Марту Васильевну всегда отличали умение собраться в критической ситуации и трезвый взгляд на вещи. Она считала, что не бывает безвыходных ситуаций, ну, а если они и иногда случаются, то надо просто проигнорировать их, не допускать в свою жизнь, не омрачать своего существования. «От переживаний появляются ненавистные морщины», – с которыми она, как актриса и одна из первых красавиц Москвы, нещадно боролась.
– Как бабушка? – спросил он.
– Ирина Петровна как узнала о случившемся, то слегла. Давление за двести, уже несколько дней медсестра ходит домой, делает уколы. Ничего, все обязательно образуется, вот ты уже в сознании, разговариваешь…, – ласково говорила она, гладя его по руку.
– Спасибо, мамочка.
Марта Васильевна снова прослезилась.
– Ты последний раз так называл меня, когда тебе было пять лет, растроганно сказала она, а потом как бы невзначай спросила:
– В бреду ты постоянно повторял имя Кати. Кто это?
«Катя… Девушка, в которую я был влюблен в той далекой жизни. Мой маленький Рыжик, которого мне надо забыть!» – с горечью подумал он, и, стараясь придать голосу равнодушные нотки, ответил:
– Не помню. Может быть, манекенщица с Кузнецкого, кажется, там была Катя.
– Я так и подумала, – спокойным голосом сказала она, уловив его напускное равнодушие. Ей было больно и обидно, что ее мальчик на грани жизни и смерти не произносил «мама, мамочка» или «бабушка», а имя неизвестной ей девушки. То, что неизвестная Катя звонила, Марта Васильевна не обронила ни слова.
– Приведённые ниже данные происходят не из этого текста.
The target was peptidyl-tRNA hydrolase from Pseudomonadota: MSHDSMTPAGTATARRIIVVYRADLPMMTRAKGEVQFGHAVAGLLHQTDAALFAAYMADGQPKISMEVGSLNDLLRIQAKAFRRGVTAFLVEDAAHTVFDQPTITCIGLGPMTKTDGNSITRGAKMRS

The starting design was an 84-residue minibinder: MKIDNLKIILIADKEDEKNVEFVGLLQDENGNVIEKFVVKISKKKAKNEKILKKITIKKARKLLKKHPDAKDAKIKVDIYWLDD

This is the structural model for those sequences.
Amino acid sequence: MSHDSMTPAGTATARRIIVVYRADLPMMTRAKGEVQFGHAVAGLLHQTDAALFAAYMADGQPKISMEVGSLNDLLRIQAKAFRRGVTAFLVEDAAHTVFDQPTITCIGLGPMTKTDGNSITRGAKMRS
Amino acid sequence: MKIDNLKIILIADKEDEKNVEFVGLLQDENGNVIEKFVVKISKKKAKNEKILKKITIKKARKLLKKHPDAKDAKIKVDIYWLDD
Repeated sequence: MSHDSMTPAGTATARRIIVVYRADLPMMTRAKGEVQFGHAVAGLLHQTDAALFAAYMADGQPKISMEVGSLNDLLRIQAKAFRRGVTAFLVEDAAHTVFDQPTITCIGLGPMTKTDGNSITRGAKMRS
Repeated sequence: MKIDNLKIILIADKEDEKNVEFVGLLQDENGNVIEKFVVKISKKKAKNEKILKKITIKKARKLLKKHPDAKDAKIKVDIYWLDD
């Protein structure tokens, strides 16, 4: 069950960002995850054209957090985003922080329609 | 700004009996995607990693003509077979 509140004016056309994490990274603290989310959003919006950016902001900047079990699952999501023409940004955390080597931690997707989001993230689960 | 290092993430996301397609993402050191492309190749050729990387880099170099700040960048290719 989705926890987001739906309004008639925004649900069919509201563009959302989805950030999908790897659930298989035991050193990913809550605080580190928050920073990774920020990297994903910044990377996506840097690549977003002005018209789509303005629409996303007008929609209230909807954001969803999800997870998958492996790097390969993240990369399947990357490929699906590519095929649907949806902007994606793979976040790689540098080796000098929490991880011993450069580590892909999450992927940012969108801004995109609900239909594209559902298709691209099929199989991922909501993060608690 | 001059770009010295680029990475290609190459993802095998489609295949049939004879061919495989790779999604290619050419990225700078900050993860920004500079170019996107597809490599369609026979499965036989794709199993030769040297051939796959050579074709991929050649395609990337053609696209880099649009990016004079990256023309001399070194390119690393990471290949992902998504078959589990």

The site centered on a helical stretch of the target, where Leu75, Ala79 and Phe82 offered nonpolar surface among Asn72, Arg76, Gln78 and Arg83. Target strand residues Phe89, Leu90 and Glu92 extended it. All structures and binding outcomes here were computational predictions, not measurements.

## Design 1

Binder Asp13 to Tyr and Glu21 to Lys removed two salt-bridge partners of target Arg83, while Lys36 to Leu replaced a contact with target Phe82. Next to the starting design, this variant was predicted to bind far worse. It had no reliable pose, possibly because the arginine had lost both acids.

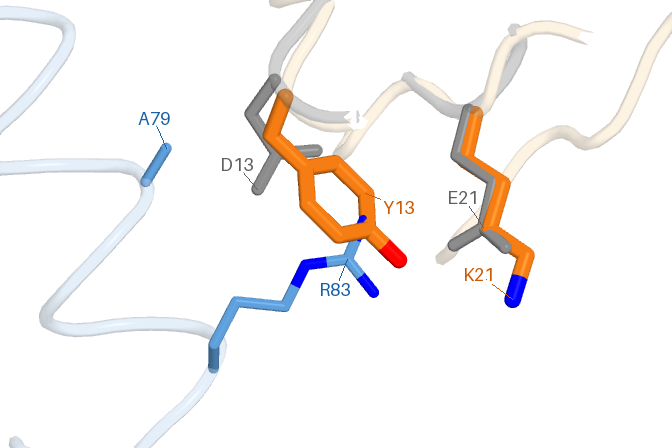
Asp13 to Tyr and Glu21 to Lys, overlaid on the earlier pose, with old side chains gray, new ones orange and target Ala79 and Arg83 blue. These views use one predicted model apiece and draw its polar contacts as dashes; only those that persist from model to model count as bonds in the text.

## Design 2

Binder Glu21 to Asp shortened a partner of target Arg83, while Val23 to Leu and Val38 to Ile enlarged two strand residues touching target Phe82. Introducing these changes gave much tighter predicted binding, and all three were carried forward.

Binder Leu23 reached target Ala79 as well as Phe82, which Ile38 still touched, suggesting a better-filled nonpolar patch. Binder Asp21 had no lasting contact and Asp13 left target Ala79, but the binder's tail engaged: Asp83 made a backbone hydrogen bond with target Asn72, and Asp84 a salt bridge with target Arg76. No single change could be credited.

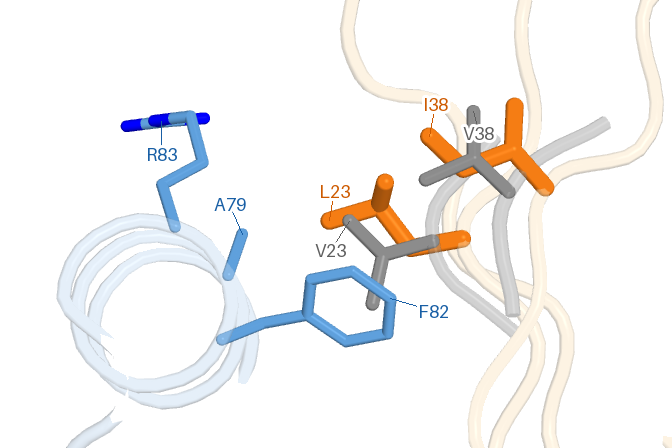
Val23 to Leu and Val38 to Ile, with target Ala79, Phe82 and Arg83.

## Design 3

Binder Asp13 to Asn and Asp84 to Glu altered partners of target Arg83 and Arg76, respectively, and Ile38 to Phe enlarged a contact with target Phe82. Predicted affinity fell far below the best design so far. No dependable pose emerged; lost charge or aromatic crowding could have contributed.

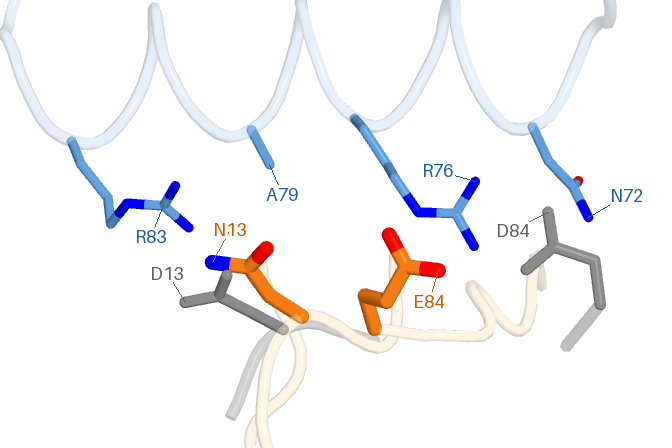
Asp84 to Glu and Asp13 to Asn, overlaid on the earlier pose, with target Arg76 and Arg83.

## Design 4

Окружающие находили, что внешностью Веня больше походил на мать, чем на отца; и только волосы – густые с мягкой каштановой волной – от отца; у матери они были светлыми и прямыми. Родители развелись, когда Вене едва исполнилось пять лет. Ребенком он очень тяжело пережил их расставание, полагая, что в этом виноват он, поскольку не всегда слушался маму-папу и часто болел. Став старше, недостаток внимание родителей к себе объяснил их образом жизни: мать – известная актриса, отец – директор музея.